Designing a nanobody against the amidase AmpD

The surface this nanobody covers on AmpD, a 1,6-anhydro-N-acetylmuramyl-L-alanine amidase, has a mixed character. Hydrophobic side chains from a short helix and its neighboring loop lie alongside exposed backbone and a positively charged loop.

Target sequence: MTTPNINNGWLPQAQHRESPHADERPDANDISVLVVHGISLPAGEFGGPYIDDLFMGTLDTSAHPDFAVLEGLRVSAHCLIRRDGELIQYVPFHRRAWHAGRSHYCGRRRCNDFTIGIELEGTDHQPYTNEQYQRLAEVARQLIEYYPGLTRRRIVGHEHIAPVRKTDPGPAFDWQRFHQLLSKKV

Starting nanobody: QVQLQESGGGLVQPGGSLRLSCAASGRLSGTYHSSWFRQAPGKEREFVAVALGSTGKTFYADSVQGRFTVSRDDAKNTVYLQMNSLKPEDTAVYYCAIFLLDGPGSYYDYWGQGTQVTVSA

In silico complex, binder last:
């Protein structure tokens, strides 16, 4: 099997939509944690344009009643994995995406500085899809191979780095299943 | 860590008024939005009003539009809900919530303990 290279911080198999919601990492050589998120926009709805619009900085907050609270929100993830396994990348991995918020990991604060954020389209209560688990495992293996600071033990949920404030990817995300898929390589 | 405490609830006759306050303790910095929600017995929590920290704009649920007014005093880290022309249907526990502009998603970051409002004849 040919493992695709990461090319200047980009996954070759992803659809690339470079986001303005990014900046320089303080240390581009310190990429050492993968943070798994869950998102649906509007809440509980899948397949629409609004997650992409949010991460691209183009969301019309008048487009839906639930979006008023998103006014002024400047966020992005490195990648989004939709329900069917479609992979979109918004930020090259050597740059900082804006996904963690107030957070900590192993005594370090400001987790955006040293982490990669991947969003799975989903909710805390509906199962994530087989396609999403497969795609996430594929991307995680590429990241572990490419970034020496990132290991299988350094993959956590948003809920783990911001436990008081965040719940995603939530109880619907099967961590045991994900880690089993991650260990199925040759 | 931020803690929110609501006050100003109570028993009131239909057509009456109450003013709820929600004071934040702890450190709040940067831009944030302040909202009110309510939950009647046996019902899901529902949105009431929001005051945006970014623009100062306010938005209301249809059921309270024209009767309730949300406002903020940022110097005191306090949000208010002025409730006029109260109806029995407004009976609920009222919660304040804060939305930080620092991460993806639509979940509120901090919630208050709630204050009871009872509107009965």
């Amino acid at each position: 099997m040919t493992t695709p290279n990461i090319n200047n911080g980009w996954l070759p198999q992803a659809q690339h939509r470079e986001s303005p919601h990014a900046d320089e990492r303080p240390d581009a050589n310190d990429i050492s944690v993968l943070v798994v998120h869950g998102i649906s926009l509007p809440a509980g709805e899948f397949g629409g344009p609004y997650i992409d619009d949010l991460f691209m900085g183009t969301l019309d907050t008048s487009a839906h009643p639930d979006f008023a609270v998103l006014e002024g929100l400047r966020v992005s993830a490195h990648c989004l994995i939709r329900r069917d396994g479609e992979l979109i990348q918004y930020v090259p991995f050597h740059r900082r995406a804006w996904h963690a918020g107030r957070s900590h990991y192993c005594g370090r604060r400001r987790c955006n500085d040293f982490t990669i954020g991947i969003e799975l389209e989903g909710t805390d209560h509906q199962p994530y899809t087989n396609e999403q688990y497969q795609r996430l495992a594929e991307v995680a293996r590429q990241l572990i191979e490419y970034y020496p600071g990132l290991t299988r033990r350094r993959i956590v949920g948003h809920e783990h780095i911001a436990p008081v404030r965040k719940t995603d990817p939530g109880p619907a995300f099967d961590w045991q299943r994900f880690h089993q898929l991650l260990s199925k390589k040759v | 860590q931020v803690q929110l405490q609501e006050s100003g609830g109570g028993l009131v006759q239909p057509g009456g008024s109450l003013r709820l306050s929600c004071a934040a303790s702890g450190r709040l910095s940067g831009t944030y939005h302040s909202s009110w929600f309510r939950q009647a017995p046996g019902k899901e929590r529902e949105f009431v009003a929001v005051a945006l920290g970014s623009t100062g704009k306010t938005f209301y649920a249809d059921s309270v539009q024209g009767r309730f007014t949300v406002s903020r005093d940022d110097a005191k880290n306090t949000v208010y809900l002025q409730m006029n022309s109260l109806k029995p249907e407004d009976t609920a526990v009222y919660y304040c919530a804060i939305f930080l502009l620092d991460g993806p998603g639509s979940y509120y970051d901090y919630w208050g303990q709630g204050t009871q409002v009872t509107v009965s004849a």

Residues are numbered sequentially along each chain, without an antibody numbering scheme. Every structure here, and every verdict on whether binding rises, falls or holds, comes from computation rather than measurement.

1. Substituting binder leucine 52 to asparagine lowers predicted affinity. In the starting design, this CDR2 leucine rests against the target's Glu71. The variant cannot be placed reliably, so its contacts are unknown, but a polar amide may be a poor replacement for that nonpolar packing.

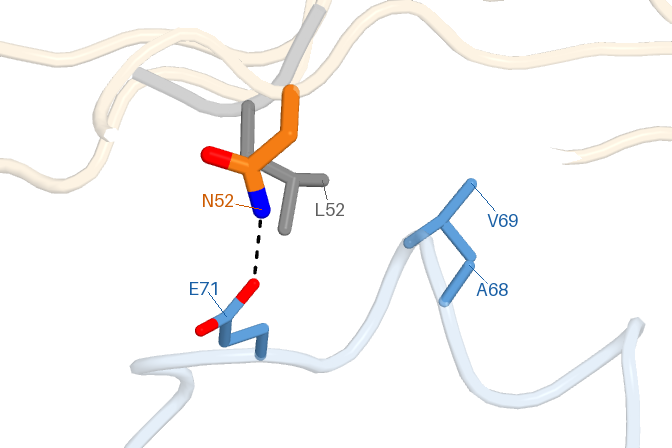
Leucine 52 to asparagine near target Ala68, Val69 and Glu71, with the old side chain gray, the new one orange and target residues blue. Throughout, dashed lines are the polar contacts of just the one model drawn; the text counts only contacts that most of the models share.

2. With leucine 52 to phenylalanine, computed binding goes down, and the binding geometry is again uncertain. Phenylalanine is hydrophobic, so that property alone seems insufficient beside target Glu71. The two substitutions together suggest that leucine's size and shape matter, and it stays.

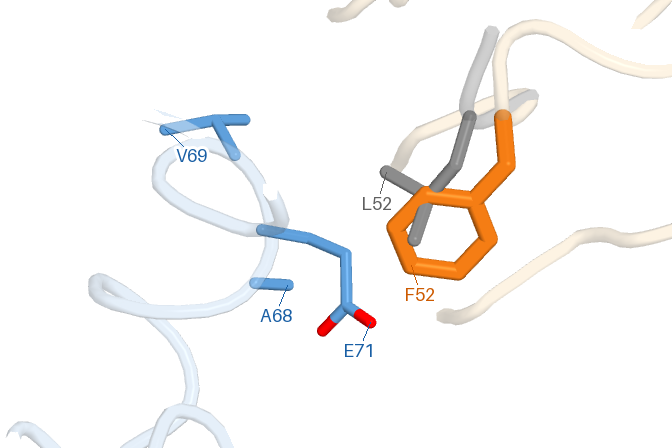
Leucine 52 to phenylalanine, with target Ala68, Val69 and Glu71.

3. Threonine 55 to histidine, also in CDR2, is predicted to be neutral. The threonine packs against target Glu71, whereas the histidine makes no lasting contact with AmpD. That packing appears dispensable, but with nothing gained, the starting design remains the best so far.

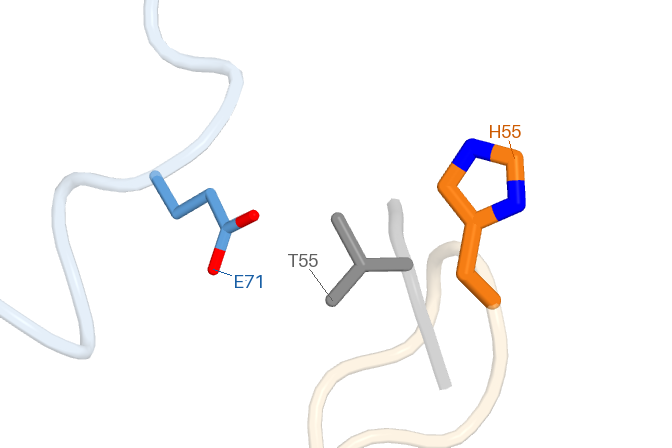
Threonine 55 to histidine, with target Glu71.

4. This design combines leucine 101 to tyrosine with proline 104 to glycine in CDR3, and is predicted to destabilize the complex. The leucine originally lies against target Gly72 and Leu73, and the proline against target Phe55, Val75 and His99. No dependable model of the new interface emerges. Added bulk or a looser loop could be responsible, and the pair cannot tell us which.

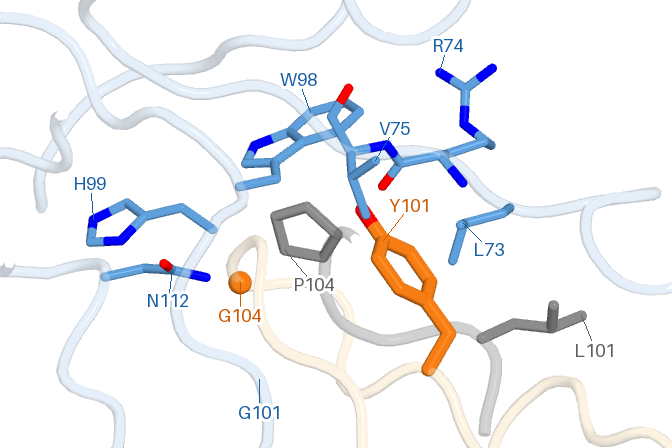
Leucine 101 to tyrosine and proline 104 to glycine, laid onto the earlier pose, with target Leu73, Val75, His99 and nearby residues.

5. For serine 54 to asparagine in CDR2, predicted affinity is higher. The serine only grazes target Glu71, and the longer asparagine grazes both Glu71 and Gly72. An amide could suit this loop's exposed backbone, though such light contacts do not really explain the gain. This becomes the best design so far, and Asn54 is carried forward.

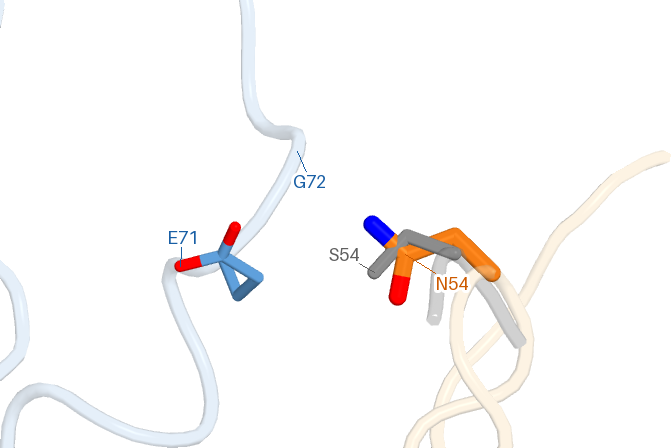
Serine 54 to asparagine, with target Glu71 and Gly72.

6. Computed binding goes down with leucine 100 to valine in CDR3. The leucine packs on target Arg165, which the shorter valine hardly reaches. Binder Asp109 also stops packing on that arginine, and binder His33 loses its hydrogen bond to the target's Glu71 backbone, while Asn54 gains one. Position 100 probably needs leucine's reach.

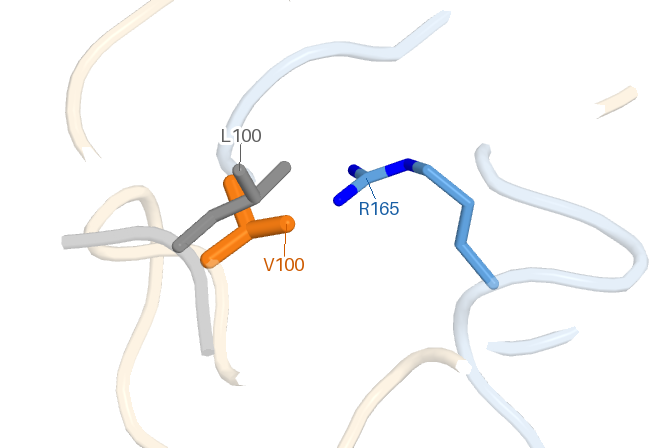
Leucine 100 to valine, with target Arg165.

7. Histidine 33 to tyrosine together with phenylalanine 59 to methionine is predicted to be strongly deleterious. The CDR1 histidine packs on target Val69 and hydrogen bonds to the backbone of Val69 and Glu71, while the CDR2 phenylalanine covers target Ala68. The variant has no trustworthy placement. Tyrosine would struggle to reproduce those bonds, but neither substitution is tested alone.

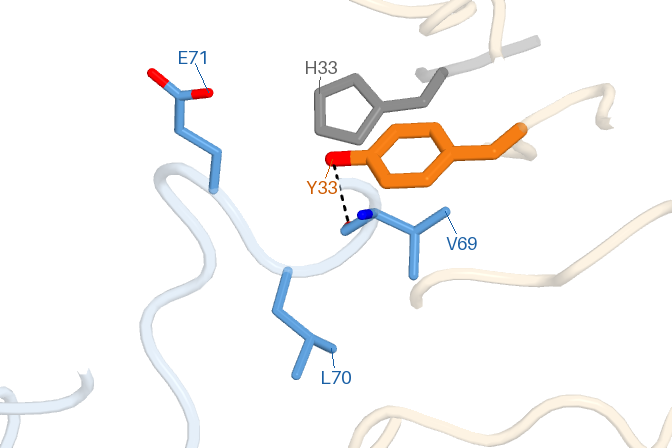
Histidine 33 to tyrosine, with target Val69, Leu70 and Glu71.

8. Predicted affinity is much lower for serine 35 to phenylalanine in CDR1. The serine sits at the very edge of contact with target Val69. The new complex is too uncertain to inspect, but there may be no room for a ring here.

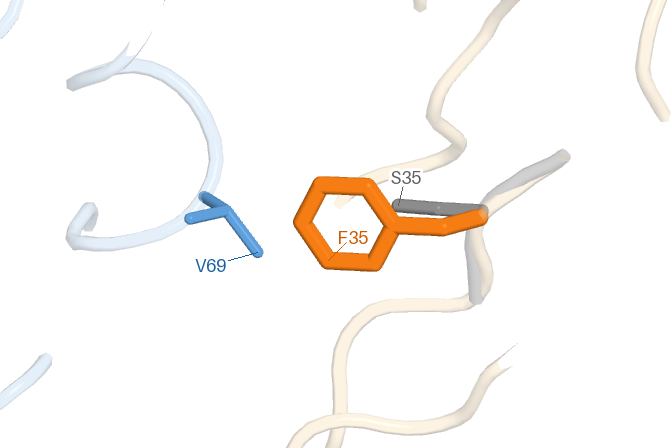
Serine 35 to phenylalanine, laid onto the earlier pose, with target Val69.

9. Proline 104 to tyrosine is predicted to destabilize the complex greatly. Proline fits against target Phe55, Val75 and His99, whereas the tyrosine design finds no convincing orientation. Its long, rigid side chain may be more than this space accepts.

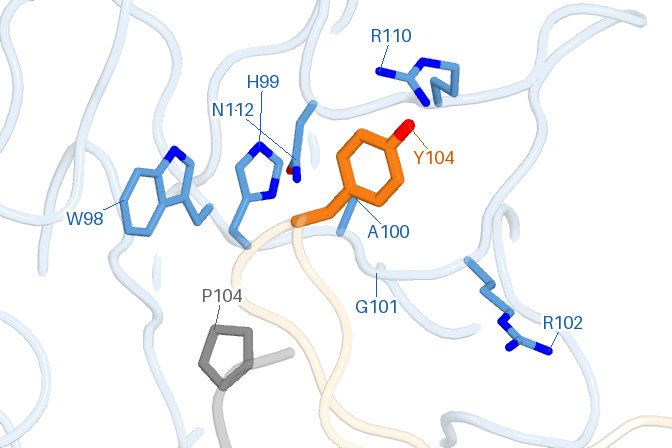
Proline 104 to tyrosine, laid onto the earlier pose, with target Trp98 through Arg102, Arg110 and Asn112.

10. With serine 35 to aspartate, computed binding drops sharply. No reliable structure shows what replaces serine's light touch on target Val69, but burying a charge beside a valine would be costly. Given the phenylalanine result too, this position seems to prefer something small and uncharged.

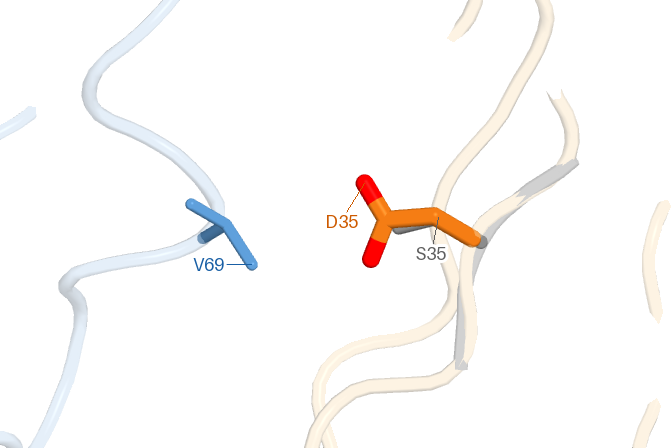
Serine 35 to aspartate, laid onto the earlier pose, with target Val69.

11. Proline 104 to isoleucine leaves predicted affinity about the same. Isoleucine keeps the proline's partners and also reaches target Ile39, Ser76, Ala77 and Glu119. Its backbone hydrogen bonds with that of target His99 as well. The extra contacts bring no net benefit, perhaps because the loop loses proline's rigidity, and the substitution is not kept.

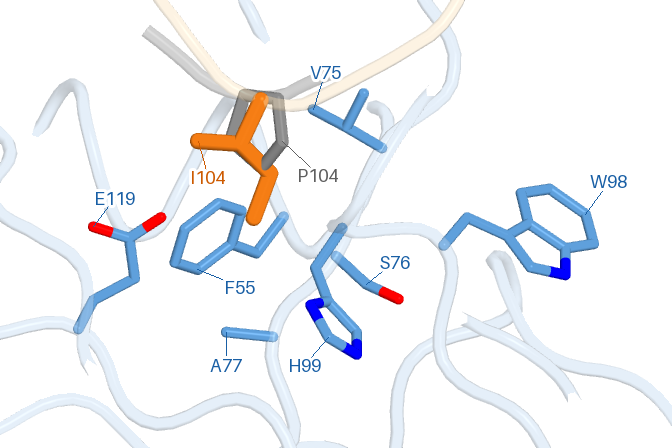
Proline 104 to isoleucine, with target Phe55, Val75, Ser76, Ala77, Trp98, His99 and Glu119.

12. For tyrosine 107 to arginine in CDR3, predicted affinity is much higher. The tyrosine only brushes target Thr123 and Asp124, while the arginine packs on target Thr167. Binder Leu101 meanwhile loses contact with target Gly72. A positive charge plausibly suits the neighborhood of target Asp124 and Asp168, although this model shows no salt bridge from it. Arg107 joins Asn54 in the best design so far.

#####

What you will do:
Starting at the line with "8. Predicted affinity" in the entries above, write out every line exactly until the line with "Proline 104 to isoleucine, with" has been written. Include no pictures and nothing more.

Result for this task:
8. Predicted affinity is much lower for serine 35 to phenylalanine in CDR1. The serine sits at the very edge of contact with target Val69. The new complex is too uncertain to inspect, but there may be no room for a ring here.

Serine 35 to phenylalanine, laid onto the earlier pose, with target Val69.

9. Proline 104 to tyrosine is predicted to destabilize the complex greatly. Proline fits against target Phe55, Val75 and His99, whereas the tyrosine design finds no convincing orientation. Its long, rigid side chain may be more than this space accepts.

Proline 104 to tyrosine, laid onto the earlier pose, with target Trp98 through Arg102, Arg110 and Asn112.

10. With serine 35 to aspartate, computed binding drops sharply. No reliable structure shows what replaces serine's light touch on target Val69, but burying a charge beside a valine would be costly. Given the phenylalanine result too, this position seems to prefer something small and uncharged.

Serine 35 to aspartate, laid onto the earlier pose, with target Val69.

11. Proline 104 to isoleucine leaves predicted affinity about the same. Isoleucine keeps the proline's partners and also reaches target Ile39, Ser76, Ala77 and Glu119. Its backbone hydrogen bonds with that of target His99 as well. The extra contacts bring no net benefit, perhaps because the loop loses proline's rigidity, and the substitution is not kept.

Proline 104 to isoleucine, with target Phe55, Val75, Ser76, Ala77, Trp98, His99 and Glu119.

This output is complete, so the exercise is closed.